- _TASK MATERIAL_
::::::
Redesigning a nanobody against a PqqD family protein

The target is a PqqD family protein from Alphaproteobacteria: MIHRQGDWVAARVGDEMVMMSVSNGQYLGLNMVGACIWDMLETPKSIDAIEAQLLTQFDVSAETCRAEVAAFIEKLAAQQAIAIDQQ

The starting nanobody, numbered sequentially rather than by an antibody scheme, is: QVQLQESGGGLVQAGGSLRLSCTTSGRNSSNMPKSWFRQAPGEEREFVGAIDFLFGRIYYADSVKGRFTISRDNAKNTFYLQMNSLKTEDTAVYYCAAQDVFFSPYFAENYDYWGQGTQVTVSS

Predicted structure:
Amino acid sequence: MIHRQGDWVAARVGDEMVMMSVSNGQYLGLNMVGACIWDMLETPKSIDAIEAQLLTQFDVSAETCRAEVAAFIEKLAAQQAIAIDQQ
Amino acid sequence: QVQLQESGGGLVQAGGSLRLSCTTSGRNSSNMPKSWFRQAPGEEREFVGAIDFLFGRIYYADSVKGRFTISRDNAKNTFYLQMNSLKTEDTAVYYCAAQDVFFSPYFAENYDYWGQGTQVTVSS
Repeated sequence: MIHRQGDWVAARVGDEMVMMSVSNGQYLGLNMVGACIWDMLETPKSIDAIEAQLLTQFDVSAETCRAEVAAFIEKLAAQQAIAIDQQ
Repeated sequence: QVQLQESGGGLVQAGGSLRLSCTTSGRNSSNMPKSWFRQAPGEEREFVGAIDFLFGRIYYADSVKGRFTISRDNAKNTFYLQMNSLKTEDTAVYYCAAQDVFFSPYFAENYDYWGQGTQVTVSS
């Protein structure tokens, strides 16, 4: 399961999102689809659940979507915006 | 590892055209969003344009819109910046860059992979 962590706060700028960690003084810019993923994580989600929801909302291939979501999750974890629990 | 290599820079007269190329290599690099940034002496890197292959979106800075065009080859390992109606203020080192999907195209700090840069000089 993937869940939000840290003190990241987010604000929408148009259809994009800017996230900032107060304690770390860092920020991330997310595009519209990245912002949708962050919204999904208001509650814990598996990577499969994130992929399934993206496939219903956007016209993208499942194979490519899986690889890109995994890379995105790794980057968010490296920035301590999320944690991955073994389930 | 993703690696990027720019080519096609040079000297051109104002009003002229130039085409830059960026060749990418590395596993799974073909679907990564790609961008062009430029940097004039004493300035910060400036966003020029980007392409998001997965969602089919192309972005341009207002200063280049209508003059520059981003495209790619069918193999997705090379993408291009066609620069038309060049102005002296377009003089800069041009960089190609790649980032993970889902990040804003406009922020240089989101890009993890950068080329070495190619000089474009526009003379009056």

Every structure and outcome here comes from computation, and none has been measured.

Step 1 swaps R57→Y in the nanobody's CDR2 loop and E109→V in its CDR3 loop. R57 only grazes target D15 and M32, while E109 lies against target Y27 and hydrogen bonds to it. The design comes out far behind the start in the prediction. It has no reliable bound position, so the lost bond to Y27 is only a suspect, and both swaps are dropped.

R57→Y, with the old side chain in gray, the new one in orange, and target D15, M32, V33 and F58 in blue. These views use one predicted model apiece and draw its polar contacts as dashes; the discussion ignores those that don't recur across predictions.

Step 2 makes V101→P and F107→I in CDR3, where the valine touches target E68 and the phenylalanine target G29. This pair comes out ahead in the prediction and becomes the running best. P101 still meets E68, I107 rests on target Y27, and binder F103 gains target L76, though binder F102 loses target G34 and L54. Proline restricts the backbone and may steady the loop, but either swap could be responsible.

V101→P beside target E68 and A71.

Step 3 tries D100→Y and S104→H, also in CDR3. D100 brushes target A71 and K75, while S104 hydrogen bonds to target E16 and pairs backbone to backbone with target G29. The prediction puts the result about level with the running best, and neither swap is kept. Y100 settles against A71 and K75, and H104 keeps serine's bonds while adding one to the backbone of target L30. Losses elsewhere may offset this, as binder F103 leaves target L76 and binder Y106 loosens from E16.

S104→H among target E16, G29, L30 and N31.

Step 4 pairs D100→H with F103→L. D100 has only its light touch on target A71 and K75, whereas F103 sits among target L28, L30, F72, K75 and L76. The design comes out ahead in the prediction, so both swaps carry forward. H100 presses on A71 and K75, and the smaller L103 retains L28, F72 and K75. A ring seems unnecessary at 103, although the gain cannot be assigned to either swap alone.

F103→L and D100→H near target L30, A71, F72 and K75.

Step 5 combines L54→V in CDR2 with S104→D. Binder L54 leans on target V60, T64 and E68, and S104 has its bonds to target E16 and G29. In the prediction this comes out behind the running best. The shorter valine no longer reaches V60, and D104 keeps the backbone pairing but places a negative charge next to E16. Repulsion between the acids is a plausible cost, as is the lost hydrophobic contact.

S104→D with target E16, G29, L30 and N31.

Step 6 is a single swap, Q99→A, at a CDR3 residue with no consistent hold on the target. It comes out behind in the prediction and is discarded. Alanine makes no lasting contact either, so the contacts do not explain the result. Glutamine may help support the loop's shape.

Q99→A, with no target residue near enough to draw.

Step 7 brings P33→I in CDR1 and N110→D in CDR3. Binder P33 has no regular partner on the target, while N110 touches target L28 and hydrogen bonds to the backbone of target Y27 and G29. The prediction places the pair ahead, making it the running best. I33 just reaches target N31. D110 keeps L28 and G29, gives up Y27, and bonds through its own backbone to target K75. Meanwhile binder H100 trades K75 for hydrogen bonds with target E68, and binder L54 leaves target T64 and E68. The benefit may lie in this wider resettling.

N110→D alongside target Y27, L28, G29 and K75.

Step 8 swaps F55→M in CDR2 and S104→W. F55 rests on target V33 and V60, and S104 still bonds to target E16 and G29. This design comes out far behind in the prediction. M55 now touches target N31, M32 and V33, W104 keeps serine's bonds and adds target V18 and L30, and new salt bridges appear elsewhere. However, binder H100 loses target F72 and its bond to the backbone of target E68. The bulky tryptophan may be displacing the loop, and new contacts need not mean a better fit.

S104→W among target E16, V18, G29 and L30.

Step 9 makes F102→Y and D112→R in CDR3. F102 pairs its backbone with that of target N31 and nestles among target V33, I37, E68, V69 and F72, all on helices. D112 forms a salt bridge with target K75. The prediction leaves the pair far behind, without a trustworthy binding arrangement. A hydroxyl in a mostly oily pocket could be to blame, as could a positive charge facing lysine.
::::::
- _REQUIRED WORK_
Across the entries above, work out how many lines include the string "Repeated", and report only that figure.

- _RESULT_
2